Where Have All The Georges Gone?
George is a twenty-something denominational churchgoer and
George says he’s had enough. He’s
quitting as of yesterday and says he’s speaking for his demographic because
they’re quitting church too. George
says he and the others were driven out, they didn’t want to go, but they just
couldn’t take it any more.
What’s driven George east of his ecclesiastical Eden?
One wonders. Was it Jerry
Falwell’s Moral Majority and the resulting alliance of politics, the
Republican Party, and his church? No,
George says that had nothing to do with it, although he considers the
amalgamation an “unholy union.”
Could it be all those scandals that have erupted from priestly, pastoral, and
televangelistic quarters? No, George
says that didn’t do it.
George says that it wasn’t the wars he’s seen in the name of God, as one
might expect from a twenty-something, since that college-age group may have
pacifistic, left-wing leanings.
What demons drove him from the divine? If George were taking a multiple choice
test as to the reason, he’d circle “None of the above.”
George says it all started one sunny Sunday morning when he was sitting in the
same pew his family had always occupied and it was on that sunlit Sunday that
his church turned that day into “Kick-off Sunday.”
Although George didn’t know it at the time, that Sunday became the prototype
of many others to come, Sundays dedicated to and consumed by money. George says
it was all very sudden, but during the year, the church dedicated select Sundays
to numbers, figures, charts, and graphs. Included
in the burgeoning Sabbath stats were incessant reports of costs and benefits;
losses and gains. The business of
the church had become business.
Mammon mounted the pulpit, and in the process pushed aside prayer and piety,
humility and the spiritual life. In
commandeering the pulpit, Mammon changed George’s church into a company;
Mammon made the congregation its shareholders.
In the process, God didn’t seem to be holding many shares at all.
As George looks over the ecclesiastical landscape, he says he sees the
same thing everywhere.
President Calvin Coolidge is famous for saying, “The business of America is
business.” I suppose George would
say the same thing about many churches, “The business of churches is
business.”
Yet, we have it in black and white, so that if the church George loved became a
business complete with charts and graphs, it did so against the command of the
Head of the church. In Matthew 28,
Jesus (the same One who’d earlier driven the businessmen out of the Temple)
said that the purpose of the church was to make people into Christ-followers.

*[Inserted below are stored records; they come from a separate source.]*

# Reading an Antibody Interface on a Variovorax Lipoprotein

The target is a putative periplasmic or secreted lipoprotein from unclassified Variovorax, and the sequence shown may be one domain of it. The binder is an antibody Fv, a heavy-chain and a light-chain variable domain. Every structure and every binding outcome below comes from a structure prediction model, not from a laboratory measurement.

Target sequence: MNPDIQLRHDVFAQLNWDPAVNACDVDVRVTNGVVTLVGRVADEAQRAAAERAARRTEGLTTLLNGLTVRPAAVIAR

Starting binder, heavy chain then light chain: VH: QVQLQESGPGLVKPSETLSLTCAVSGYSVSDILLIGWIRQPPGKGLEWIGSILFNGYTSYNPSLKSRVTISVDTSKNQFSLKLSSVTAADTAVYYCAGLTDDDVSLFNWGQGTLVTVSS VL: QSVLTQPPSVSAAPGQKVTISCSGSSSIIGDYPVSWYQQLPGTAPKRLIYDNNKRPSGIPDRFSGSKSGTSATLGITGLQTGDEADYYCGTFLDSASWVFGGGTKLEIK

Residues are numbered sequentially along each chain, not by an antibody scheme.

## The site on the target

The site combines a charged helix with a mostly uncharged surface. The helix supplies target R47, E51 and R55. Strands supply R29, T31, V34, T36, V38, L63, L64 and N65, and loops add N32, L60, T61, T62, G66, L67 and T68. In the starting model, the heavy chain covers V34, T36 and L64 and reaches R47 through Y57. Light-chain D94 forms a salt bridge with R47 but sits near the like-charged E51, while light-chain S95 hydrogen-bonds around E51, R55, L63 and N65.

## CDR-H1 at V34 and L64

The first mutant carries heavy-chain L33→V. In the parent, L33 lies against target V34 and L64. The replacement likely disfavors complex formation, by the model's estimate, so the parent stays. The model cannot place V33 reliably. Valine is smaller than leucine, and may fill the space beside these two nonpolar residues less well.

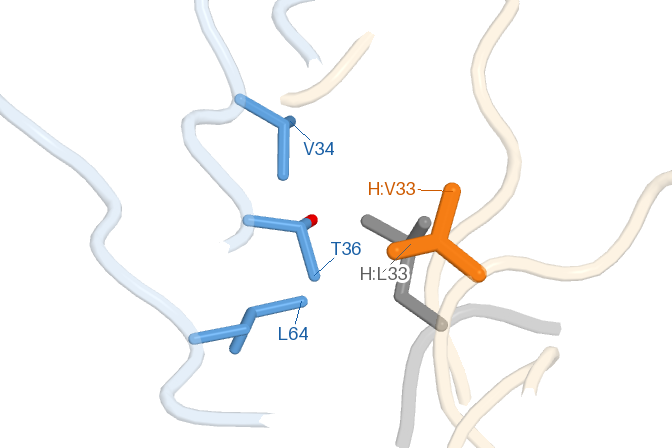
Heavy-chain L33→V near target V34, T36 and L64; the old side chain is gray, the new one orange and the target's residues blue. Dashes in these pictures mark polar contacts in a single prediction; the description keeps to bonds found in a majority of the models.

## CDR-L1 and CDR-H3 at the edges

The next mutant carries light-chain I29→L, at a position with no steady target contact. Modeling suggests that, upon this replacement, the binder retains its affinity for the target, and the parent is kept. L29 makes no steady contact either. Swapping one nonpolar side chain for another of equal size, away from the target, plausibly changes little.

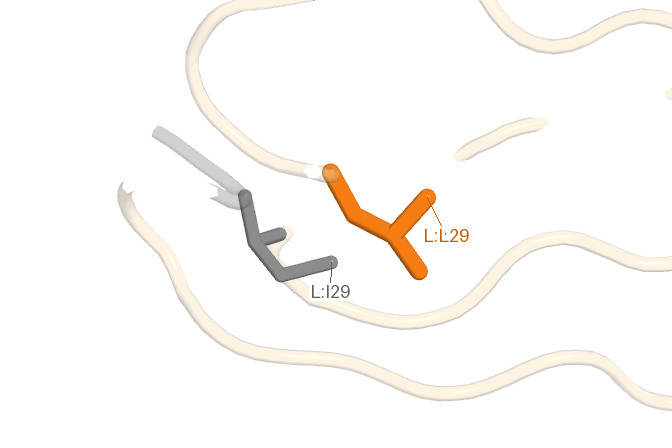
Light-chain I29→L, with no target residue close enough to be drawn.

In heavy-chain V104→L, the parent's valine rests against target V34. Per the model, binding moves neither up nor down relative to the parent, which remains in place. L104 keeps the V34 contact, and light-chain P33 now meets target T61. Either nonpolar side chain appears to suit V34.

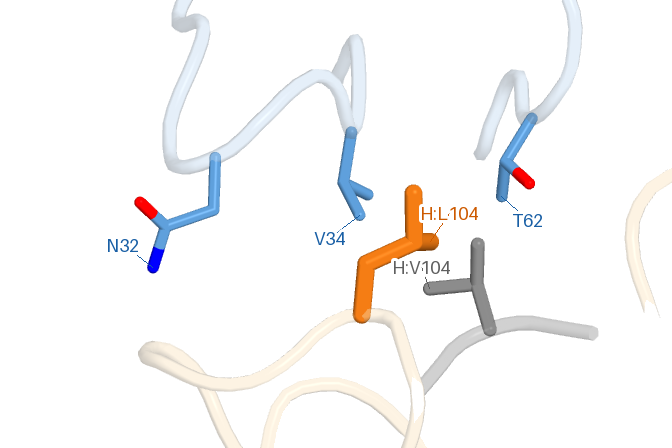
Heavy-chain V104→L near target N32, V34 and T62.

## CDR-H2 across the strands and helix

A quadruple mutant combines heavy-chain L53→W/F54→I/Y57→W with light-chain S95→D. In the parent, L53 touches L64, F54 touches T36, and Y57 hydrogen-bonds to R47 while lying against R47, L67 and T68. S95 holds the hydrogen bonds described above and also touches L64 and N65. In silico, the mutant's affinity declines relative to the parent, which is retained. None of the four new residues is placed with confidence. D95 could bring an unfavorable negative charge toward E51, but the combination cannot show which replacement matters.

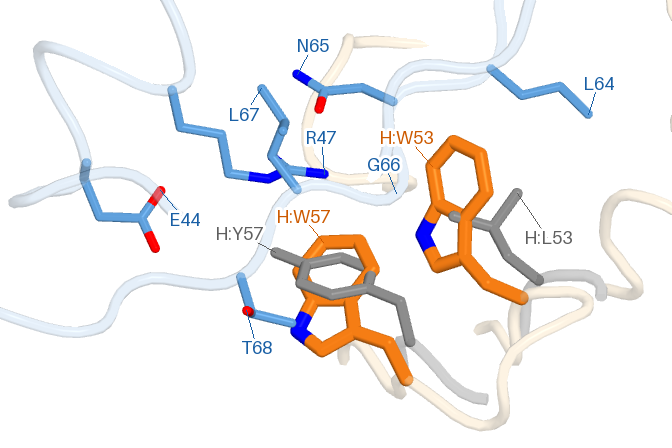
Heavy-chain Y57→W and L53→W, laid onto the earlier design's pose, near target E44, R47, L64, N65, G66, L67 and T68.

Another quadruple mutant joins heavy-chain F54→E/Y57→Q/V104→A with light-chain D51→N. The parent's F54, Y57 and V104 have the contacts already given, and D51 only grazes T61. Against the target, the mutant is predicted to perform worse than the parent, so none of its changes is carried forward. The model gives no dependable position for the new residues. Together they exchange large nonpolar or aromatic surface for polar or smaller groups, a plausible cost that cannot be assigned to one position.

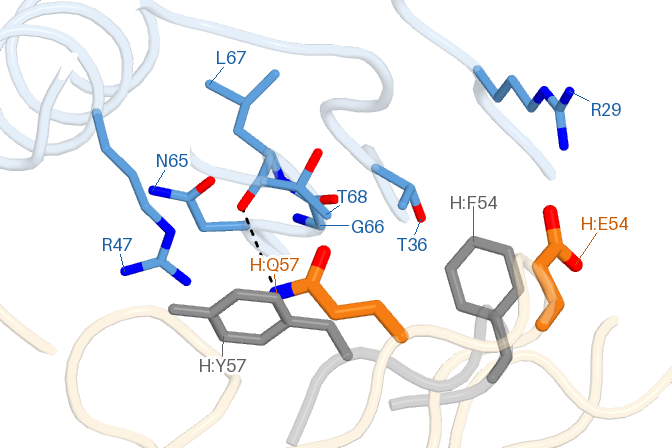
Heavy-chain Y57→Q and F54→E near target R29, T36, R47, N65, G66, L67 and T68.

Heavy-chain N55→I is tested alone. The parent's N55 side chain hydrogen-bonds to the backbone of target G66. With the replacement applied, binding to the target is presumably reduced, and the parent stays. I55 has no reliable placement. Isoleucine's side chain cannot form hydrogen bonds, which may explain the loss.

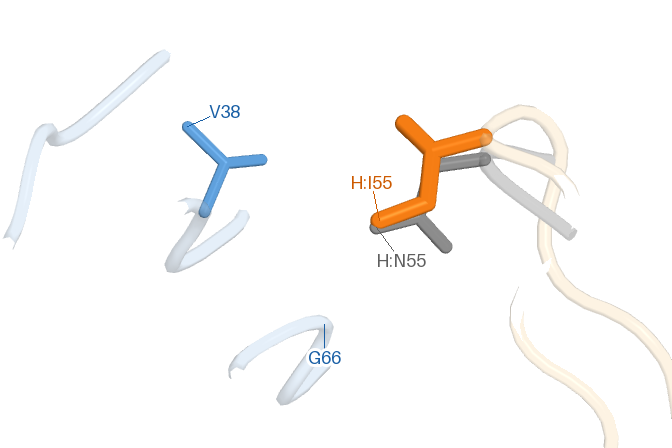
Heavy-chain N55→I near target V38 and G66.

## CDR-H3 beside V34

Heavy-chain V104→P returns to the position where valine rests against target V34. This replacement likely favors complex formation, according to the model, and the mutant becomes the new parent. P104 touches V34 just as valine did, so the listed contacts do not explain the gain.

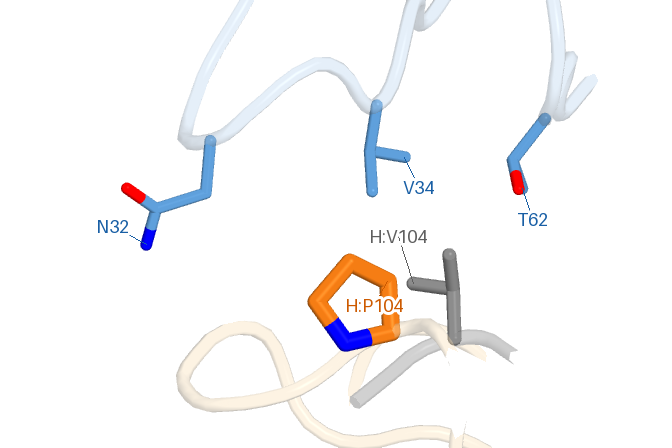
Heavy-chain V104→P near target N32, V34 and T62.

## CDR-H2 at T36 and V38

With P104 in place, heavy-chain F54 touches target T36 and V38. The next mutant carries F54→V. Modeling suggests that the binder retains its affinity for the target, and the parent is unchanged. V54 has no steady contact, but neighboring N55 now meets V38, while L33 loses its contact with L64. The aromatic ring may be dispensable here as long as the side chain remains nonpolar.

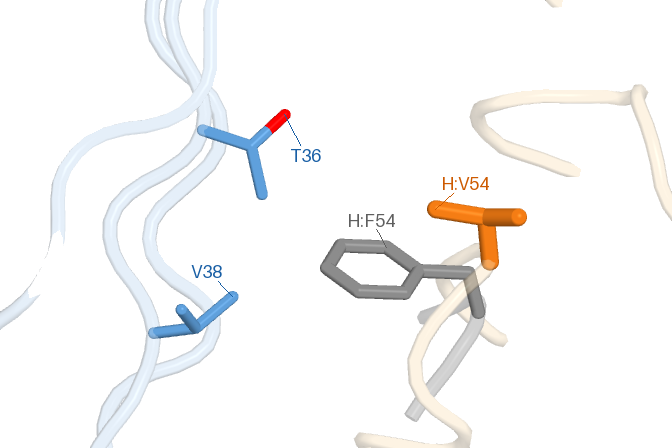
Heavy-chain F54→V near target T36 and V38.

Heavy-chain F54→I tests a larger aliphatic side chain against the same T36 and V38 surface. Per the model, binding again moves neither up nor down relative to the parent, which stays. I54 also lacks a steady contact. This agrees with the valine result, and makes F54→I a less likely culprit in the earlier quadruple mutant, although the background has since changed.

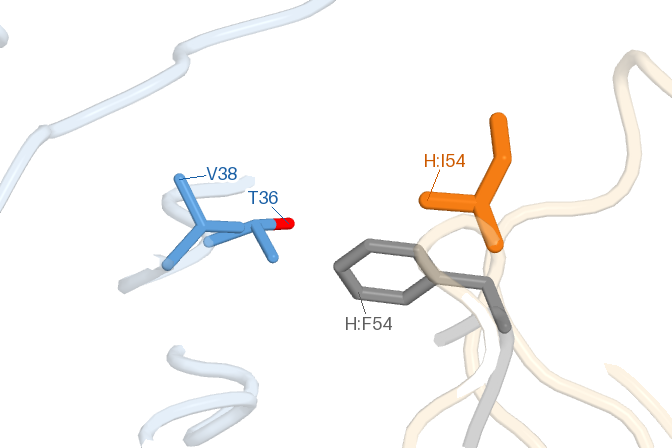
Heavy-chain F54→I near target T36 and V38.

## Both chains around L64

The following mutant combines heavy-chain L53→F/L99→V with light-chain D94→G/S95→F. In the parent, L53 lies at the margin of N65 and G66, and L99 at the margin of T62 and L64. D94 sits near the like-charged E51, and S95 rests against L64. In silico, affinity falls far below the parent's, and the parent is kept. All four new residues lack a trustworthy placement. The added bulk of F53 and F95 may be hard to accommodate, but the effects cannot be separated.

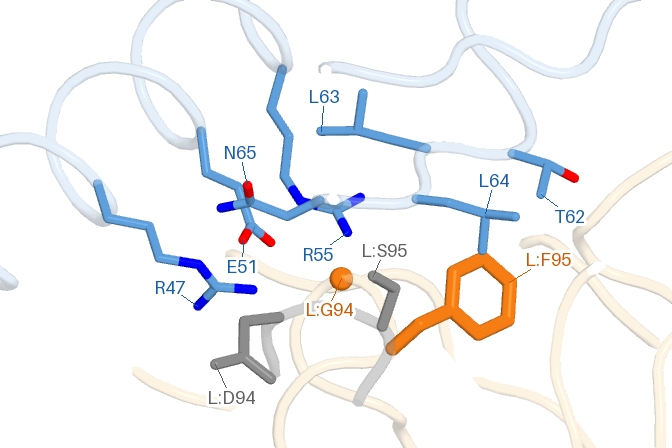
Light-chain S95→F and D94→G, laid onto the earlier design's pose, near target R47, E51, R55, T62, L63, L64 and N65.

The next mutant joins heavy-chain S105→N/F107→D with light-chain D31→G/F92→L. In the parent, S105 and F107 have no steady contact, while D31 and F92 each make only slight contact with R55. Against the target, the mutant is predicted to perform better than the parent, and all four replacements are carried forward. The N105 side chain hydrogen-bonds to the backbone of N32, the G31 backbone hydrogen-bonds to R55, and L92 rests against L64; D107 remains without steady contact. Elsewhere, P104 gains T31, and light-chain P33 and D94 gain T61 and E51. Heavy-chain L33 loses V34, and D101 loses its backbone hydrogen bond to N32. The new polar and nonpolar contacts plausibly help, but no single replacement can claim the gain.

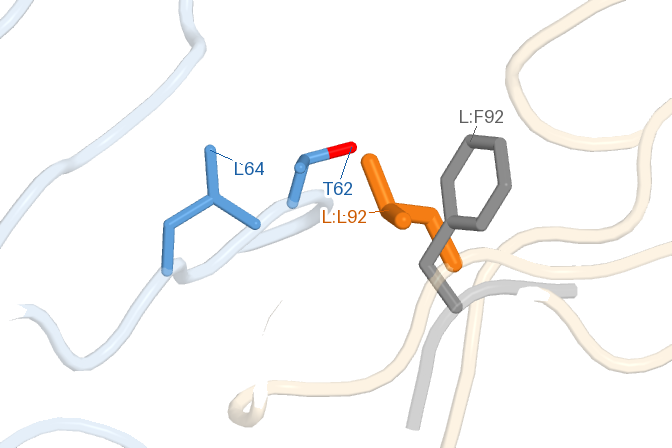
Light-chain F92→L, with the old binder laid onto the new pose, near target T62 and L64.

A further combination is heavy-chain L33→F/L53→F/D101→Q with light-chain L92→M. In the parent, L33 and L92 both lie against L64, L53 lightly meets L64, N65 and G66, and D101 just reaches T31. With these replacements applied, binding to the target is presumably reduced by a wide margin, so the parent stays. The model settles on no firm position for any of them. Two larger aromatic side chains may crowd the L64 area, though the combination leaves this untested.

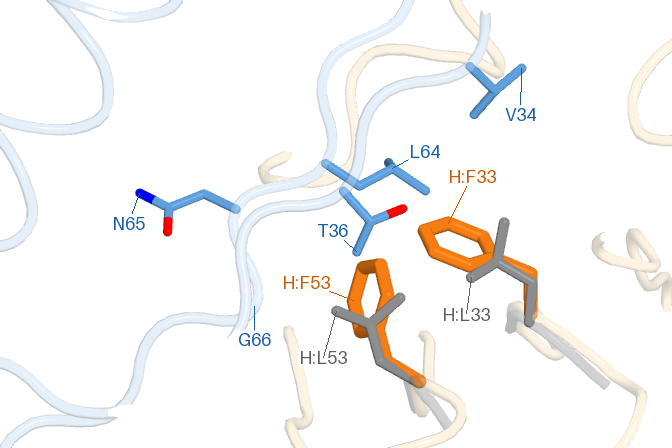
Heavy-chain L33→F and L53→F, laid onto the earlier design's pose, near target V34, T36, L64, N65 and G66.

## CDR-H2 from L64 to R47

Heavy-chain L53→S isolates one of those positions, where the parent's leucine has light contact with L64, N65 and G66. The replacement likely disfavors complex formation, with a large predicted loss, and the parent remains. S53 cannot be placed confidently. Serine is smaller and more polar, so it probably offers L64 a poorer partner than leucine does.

And it’s also clear that when Christ-followers follow Him, they fish for men,
not finances. He said so in Matthew
4, “Follow Me and I will make you fishers of men.”
A Christ-follower and a Christ-following church will subject finances to
Christ, using money to fish and for fishing expeditions.
If a person’s church doesn’t use its precious Sundays for evangelism and
discipleship, the Christ-follower will find and join one which does.
The Christ-following church will use mammon; it will not let mammon use
the church. The Christ-following
church fishes for men; George’s church fished for finances and lost George and
its own soul in the process.
George says he’s quit church, but he still sneaks back into the building
occasionally on weekdays. When
he’s troubled, he finds the side door, enters, and prays.
But Sundays aren’t for him; Sundays are for the businessmen with their
graphs, charts, and projections. Sundays
at George’s former church are for listening to the Pastor who’s become
Mammon’s CEO. On Sundays Mammon is
there demanding his pennies, preying on his people.
The business of the business of the church must go on.
George wasn’t driven from the church by demons.
He says, “All it took was a pledge drive.”